-------- Data extracts
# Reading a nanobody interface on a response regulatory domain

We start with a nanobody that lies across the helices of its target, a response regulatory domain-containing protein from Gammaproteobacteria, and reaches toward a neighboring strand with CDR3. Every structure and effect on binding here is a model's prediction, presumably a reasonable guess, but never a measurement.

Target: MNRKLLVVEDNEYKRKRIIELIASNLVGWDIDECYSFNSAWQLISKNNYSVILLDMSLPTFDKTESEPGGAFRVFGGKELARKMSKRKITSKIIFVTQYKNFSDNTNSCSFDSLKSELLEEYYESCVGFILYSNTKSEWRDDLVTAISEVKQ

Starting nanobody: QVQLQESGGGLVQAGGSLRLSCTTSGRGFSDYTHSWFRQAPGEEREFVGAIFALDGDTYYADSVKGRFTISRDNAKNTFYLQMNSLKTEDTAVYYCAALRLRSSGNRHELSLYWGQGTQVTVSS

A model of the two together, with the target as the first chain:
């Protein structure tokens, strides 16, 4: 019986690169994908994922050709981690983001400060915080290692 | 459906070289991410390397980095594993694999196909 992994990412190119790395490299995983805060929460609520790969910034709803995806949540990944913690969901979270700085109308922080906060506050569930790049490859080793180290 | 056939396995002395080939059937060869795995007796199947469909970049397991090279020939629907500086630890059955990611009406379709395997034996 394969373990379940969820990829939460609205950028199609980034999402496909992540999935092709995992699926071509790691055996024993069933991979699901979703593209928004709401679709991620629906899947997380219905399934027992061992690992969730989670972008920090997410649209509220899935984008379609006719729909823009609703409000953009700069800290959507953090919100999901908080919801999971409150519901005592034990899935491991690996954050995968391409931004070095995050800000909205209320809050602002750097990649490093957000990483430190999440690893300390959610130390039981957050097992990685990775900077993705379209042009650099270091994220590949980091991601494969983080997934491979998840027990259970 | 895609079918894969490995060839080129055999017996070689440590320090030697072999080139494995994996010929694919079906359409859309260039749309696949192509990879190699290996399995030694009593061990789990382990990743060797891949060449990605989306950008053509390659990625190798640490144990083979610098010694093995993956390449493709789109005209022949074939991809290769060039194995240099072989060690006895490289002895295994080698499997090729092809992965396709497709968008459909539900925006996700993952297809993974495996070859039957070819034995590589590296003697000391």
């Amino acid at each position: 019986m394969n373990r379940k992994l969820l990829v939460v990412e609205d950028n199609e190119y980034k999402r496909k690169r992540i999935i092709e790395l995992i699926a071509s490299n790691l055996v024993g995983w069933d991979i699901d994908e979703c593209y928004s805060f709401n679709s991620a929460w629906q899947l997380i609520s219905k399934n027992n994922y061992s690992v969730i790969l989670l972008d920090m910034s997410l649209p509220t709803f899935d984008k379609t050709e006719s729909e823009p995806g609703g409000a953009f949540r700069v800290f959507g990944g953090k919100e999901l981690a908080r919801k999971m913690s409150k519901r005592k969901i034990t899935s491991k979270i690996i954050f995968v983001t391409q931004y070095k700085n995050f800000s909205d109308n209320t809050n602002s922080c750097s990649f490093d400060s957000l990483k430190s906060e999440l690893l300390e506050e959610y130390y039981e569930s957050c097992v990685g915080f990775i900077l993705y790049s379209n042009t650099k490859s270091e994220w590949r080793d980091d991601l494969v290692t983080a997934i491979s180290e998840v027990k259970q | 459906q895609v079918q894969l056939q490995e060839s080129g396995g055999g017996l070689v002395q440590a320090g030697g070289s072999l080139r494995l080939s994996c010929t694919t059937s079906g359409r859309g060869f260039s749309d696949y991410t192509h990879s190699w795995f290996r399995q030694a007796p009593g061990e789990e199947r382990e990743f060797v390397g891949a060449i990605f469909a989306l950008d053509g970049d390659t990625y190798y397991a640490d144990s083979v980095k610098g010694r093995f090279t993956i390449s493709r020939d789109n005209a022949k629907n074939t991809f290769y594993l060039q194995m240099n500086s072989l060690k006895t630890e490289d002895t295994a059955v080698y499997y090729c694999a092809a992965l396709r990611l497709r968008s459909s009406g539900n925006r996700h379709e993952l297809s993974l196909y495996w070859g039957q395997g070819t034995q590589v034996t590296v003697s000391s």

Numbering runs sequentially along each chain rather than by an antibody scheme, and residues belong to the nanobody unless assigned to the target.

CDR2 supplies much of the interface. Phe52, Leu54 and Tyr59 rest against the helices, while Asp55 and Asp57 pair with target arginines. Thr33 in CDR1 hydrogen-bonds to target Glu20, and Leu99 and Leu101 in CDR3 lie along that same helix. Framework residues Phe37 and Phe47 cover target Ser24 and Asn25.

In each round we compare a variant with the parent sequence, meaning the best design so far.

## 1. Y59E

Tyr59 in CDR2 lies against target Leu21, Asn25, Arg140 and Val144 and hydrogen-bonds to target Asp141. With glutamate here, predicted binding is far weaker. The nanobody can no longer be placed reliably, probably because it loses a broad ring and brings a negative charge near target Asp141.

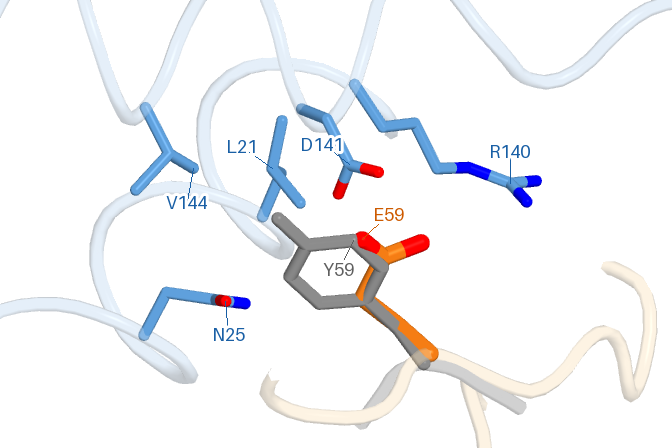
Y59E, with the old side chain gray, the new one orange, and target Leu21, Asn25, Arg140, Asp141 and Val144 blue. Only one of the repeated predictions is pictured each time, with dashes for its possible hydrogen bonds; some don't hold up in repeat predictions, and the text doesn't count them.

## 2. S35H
----------------
● What this task involves
Every line from the one containing "Y59E, with the" through the last line above should be retyped exactly; no other lines are wanted.

● Response for this exercise
Y59E, with the old side chain gray, the new one orange, and target Leu21, Asn25, Arg140, Asp141 and Val144 blue. Only one of the repeated predictions is pictured each time, with dashes for its possible hydrogen bonds; some don't hold up in repeat predictions, and the text doesn't count them.

## 2. S35H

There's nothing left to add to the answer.